Le fondement de l’économie mauricienne a été sérieusement secoué avec un déficit budgétaire de 5,6% du PIB. Le déficit du compte courant a atteint 12,6%. Ce qui est directement attribué à la fermeture des frontières et à la chute des revenus touristiques. On connaît l’effet boule de neige provoqué par cette baisse. L’accès aux devises étrangères s’est raréfié, ce qui fait que les principales devises sont devenues plus chères. D’où la dépréciation de la roupie avec ses effets aussi bien sur le coût que sur la qualité de la vie.

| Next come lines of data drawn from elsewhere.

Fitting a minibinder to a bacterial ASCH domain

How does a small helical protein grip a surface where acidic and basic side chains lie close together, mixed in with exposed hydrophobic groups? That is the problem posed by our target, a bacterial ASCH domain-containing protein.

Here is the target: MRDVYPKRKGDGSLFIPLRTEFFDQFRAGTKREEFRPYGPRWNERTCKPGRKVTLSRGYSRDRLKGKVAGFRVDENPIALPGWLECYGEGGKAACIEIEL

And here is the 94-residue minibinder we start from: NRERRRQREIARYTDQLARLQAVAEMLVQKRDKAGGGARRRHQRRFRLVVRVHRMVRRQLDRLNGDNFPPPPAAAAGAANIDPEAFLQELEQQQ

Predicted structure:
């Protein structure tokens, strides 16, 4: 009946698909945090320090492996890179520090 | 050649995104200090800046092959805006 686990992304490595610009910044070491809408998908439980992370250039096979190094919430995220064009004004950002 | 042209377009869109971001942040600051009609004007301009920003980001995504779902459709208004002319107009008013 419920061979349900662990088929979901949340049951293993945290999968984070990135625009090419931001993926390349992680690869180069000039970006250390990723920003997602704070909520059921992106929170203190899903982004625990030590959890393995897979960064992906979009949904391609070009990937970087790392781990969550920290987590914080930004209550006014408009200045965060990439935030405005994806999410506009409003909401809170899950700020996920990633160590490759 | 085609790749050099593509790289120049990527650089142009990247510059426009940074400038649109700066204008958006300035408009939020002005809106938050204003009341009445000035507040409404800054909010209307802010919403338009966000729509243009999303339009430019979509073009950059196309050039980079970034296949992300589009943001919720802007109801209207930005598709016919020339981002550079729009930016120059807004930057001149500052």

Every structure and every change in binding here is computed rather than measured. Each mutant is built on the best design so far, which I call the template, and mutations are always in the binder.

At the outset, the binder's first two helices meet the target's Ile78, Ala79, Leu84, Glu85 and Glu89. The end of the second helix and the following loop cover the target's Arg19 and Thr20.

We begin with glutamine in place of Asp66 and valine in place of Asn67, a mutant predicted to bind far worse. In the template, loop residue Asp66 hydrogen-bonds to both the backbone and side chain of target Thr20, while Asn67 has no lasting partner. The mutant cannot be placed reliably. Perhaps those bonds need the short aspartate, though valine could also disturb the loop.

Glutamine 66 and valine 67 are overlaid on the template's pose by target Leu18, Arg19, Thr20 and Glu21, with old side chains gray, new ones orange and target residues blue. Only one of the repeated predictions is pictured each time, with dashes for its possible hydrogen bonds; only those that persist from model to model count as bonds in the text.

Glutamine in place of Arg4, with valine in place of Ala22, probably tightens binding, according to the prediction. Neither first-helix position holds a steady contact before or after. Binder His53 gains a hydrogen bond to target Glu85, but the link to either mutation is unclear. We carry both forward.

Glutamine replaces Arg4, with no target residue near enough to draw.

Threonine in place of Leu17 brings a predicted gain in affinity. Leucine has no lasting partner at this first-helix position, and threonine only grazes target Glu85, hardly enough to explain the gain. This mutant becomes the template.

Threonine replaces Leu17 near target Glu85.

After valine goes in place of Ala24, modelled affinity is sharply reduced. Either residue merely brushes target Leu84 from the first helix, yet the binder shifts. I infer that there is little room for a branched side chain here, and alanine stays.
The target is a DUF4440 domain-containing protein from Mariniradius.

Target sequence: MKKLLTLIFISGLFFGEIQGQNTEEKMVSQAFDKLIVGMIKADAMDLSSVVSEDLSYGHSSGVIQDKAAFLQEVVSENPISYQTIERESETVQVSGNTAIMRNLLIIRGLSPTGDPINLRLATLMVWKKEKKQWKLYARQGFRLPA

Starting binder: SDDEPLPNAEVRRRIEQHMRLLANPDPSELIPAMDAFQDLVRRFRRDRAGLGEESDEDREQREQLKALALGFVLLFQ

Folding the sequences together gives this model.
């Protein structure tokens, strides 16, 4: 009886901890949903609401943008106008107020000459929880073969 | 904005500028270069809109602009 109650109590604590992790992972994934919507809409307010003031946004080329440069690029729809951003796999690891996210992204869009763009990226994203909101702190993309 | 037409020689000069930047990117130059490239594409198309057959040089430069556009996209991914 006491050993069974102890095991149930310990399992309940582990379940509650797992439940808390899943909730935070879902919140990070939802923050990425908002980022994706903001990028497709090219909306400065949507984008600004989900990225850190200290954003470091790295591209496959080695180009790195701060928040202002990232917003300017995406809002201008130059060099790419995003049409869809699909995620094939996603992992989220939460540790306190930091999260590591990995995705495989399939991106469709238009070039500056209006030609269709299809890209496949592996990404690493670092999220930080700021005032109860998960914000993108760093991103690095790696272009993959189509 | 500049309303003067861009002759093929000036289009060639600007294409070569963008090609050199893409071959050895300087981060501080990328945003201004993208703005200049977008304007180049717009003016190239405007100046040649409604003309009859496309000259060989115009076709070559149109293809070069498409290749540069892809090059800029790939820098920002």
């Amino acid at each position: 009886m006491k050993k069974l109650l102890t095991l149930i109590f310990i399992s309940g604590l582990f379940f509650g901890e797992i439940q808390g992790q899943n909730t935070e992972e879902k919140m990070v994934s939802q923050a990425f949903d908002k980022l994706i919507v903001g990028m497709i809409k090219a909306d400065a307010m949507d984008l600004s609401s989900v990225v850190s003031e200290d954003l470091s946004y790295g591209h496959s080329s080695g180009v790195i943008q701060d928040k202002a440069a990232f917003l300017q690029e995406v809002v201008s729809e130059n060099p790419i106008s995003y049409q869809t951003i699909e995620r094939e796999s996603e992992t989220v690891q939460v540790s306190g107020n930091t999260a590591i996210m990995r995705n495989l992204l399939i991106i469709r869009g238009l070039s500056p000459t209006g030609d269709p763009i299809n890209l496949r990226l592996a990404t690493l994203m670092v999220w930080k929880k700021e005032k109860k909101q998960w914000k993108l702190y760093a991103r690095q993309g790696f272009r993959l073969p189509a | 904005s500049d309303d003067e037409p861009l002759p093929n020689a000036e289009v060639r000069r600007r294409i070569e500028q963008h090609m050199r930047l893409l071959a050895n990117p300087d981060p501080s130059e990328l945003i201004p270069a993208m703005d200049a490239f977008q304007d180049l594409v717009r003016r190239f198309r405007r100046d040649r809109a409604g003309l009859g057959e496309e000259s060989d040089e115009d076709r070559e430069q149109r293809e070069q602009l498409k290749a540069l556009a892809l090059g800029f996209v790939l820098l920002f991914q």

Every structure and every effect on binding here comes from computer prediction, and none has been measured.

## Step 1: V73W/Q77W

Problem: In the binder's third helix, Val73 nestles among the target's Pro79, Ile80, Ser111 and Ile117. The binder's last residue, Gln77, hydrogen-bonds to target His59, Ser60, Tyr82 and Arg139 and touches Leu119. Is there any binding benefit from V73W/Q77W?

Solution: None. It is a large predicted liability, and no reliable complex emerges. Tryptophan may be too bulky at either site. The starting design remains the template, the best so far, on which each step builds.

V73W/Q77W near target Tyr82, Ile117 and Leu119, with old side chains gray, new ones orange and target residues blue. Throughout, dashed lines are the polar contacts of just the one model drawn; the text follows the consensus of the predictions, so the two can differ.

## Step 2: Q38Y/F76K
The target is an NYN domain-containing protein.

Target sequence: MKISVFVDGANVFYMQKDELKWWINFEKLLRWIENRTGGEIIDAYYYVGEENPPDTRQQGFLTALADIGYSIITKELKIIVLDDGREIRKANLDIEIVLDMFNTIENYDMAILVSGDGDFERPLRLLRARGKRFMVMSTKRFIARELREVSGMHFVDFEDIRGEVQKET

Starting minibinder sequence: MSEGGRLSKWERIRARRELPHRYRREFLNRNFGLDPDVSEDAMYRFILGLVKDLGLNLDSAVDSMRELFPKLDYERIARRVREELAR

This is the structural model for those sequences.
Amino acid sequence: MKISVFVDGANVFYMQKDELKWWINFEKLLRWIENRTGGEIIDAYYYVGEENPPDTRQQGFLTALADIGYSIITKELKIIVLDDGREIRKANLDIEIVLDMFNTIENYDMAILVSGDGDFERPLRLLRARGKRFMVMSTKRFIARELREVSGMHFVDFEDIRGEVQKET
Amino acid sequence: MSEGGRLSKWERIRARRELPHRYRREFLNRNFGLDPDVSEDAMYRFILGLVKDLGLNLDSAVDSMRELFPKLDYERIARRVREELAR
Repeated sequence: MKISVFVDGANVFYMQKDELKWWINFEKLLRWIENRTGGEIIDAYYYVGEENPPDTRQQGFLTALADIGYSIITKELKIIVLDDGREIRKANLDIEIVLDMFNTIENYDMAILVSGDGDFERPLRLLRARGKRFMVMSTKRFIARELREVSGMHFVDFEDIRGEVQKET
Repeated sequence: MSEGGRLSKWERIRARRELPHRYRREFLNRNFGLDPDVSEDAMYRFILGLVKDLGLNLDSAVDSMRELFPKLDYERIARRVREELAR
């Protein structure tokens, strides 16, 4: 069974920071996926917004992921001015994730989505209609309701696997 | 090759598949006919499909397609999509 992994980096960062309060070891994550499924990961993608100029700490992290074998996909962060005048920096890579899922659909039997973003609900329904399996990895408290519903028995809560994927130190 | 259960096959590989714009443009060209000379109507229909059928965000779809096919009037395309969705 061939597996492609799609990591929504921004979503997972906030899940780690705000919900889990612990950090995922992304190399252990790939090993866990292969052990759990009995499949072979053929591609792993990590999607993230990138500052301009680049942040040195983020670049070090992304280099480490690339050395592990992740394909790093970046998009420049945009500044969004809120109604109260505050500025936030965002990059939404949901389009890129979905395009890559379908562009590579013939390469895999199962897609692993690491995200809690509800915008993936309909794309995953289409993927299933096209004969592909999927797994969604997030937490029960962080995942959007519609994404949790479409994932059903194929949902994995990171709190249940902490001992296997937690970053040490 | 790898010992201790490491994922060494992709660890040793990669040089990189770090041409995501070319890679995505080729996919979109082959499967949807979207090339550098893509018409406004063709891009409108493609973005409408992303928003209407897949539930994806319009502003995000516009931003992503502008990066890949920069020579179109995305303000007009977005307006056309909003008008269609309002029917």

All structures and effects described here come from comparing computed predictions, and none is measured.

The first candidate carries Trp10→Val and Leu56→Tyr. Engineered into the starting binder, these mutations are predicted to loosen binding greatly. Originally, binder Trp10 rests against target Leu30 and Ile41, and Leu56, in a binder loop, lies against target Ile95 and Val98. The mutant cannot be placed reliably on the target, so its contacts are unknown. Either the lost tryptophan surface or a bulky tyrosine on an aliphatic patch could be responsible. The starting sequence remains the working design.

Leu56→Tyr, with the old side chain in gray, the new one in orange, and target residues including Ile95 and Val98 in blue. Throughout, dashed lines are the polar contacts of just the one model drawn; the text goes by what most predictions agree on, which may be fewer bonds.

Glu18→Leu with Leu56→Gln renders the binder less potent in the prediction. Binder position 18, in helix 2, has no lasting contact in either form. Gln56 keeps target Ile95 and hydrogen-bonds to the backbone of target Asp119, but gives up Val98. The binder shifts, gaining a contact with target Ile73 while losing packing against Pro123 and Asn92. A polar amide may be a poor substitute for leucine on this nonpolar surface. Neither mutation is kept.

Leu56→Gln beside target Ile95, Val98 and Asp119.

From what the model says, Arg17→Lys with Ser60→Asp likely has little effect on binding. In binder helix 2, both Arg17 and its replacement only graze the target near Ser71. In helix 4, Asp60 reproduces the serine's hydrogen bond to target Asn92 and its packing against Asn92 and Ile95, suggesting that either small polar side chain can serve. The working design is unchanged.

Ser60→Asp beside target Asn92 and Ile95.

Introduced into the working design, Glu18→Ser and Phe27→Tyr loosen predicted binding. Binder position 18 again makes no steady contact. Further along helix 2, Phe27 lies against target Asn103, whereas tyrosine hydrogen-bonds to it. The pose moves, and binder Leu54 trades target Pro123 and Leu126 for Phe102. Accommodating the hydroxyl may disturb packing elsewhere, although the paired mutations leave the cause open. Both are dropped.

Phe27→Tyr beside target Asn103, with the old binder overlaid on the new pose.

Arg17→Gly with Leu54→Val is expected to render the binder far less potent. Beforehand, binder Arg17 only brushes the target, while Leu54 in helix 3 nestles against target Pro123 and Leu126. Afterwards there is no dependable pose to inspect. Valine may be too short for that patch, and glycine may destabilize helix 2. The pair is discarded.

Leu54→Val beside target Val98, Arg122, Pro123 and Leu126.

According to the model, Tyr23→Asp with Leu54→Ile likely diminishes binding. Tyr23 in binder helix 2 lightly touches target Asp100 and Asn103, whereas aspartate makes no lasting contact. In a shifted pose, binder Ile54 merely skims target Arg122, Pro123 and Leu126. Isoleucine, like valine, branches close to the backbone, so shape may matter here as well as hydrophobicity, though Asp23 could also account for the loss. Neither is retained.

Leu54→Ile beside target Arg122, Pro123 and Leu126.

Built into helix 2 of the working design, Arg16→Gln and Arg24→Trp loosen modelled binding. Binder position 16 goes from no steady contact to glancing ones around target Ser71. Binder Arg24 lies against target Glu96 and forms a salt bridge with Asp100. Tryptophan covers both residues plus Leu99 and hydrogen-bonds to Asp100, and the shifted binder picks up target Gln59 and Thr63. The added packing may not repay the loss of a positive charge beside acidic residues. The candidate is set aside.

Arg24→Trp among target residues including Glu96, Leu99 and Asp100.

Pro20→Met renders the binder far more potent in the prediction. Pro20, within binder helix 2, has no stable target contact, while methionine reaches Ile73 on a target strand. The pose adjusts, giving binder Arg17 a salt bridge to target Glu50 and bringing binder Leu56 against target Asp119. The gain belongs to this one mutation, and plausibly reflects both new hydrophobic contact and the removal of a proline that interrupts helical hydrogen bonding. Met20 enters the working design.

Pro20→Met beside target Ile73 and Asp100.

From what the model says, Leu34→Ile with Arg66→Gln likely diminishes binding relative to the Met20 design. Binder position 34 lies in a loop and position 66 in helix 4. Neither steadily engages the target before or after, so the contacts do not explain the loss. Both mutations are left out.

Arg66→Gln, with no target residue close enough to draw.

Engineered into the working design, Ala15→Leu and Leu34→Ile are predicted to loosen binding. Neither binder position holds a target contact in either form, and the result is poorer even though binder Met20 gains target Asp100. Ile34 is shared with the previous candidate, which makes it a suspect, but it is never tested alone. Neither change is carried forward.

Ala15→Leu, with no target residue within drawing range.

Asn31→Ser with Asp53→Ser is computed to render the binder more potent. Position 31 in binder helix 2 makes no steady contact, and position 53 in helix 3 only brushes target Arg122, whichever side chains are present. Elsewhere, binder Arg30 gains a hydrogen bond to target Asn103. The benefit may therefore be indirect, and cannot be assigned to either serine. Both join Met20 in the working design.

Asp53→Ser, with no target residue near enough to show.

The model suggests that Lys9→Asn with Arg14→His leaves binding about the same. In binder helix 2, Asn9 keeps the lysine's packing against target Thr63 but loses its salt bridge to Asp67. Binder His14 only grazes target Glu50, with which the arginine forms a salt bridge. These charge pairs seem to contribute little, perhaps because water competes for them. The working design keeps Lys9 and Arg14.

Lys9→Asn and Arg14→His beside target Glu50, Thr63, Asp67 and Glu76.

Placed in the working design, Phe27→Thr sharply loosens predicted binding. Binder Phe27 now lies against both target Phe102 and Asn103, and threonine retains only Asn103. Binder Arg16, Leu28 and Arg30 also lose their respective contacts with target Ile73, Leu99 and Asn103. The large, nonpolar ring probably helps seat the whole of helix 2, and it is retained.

Kevin Ramkaloan explique dans un entretien au Mauricien que la réouverture est importante non seulement pour l’industrie touristique, mais pour tous les secteurs de l’économie. Elle concerne le secteur financier, celui de l’éducation, qui accueille les étudiants étrangers, celui de la santé et celui de l’immobilier. Elle touche également le secteur de l’exportation et de l’importation grâce à une augmentation de la capacité de fret aérien. Ce qui permettra de compenser le problème rencontré au niveau du fret maritime, qui ne cesse d’augmenter en raison des embouteillages dans les ports internationaux. Dans les milieux commerciaux, on peut cependant espérer que l’approvisionnement du pays pour certains produits, et qui commençait à poser problème, pourrait graduellement retourner à la normale.
Bien entendu, le redémarrage d’un appareil aussi complexe que celui de l’économie demandera une période de rodage. Il serait totalement déraisonnable de s’attendre au passage à la vitesse supérieure dès les premiers jours, voire les premiers mois. Dans ce contexte, la décision du ministre des Finances, Renganaden Padayachy, d’étendre le paiement du Wage Assistance Scheme et du Small Entreprise Assistance Scheme jusqu’en décembre est salutaire. Cette réouverture constitue donc une étape cruciale pour le pays, et il importe que toutes les conditions soient réunies pour qu’elle soit une réussite.
Par conséquent, il est nécessaire que toutes les failles qui pourraient exister à tous les niveaux, y compris sur le plan sanitaire, soient corrigées au plus vite. Non pas en les poussant sous le tapis afin de ne pas être visibles aux yeux de la population, comme le dénonce l’opposition, mais en les traitant en toute transparence. On s’attend par conséquent à un contrôle renforcé à l’aéroport et ailleurs.
Mais la population a aussi son rôle à jouer en respectant les protocoles sanitaires, dont le port du masque et le respect de la distanciation sociale. La campagne de vaccination doit aussi se poursuivre de façon à ce que le plus grand nombre possible de la population soit vacciné. L’arrivée du vaccin Pfizer, grâce à un don américain à travers le mécanisme Covax, est à ce titre bienvenue, et le ministre Jagutpal a annoncé le début de la vaccination des jeunes de mois de 18 ans à partir de la semaine prochaine.
C’est à travers des résultats concrets que la population pourra surmonter sa peur et retrouver la paix d’esprit. Cela passe également par le bon fonctionnement de nos institutions dans tous les domaines, y compris électorales, alors que les élections municipales se pointent à l’horizon.